华北乡土语境中的梅花拳叙事分析

摘 要:长期流传于河北、河南、山东等省区的梅花拳,有着一套比较完整的、具有相当开放性的武功体系,它不仅是指一种有别于官方体制的民间组织形式,而且还代表了一种包括宇宙观、人生理想、社会伦理、处世原则等在内的文化模式,并在长期传承过程中呈现出层累的叙事景观。

关键词:梅花拳;华北乡土社会;二元结构

中图分类号:G852;G80-054  文献标识码:A  文章编号:1009-9840(2021)02-0013-04

Narrative analysis of plum-blossom boxing in local context of north China

DU Pengyue

(Qilu Normal University, Jinan 250000, Shandong, China)

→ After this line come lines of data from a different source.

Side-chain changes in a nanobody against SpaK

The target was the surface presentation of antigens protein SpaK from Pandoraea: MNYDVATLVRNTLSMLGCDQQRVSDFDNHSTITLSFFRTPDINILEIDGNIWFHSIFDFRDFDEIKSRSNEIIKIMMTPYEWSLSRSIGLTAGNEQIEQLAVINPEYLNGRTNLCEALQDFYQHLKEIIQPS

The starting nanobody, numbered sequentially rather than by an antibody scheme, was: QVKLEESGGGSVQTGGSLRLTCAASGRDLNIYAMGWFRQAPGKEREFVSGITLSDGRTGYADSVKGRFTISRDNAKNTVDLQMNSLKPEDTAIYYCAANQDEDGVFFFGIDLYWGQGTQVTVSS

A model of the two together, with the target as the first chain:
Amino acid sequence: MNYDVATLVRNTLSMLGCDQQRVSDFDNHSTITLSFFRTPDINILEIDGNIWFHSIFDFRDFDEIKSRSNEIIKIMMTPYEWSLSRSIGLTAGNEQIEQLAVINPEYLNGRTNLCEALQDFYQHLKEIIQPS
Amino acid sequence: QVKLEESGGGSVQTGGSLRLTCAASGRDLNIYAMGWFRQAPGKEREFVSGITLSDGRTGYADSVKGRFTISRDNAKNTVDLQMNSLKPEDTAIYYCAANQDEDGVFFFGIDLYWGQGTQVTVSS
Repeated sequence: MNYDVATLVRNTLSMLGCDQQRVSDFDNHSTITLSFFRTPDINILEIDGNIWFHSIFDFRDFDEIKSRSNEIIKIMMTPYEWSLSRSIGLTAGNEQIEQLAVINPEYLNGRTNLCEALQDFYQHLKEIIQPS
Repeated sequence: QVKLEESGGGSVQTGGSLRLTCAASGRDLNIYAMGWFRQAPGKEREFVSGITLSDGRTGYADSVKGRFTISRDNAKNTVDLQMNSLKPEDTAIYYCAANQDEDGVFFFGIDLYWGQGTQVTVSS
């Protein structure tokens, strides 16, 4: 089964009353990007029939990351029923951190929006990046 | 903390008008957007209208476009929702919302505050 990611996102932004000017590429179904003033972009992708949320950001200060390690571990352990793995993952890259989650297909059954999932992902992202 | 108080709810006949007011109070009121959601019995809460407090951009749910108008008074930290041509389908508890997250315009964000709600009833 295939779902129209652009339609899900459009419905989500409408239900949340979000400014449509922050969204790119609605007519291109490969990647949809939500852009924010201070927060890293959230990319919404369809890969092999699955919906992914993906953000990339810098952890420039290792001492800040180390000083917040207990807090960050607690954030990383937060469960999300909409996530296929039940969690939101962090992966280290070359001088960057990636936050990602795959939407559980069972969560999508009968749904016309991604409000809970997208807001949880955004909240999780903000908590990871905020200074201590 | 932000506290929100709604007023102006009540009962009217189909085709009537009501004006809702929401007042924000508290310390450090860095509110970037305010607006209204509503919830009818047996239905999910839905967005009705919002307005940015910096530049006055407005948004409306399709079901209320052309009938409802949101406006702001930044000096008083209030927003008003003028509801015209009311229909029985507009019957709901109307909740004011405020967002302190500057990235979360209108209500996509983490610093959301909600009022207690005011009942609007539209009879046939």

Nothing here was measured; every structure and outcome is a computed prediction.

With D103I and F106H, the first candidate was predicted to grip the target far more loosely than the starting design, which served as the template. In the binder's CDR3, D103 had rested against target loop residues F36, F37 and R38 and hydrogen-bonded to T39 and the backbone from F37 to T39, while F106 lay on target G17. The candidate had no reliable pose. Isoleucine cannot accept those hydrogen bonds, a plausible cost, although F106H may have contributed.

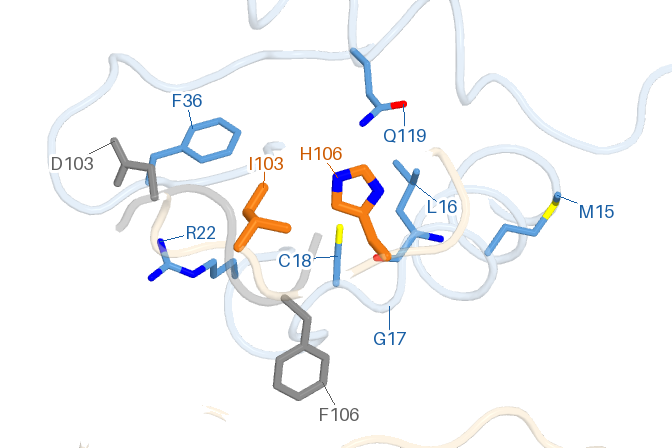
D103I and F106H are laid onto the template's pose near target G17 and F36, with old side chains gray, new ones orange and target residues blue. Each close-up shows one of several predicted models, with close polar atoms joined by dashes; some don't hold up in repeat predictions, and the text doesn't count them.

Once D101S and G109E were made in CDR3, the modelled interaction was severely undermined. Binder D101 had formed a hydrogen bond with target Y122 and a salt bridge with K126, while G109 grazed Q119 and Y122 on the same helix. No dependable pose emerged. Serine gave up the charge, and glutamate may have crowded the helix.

Abstract:Plum-blossom boxing, which has been popular in Hebei, Henan, Shandong and other provinces for a long time, has a systematic and relatively open martial arts mechanism. It not only refers to a form of folk organization which is different from the official system, but also represents a cultural model based on cosmology, life ideal, ethics, social principles, etc., and has assumed multi-layer narrative during its long history of impart and inherit.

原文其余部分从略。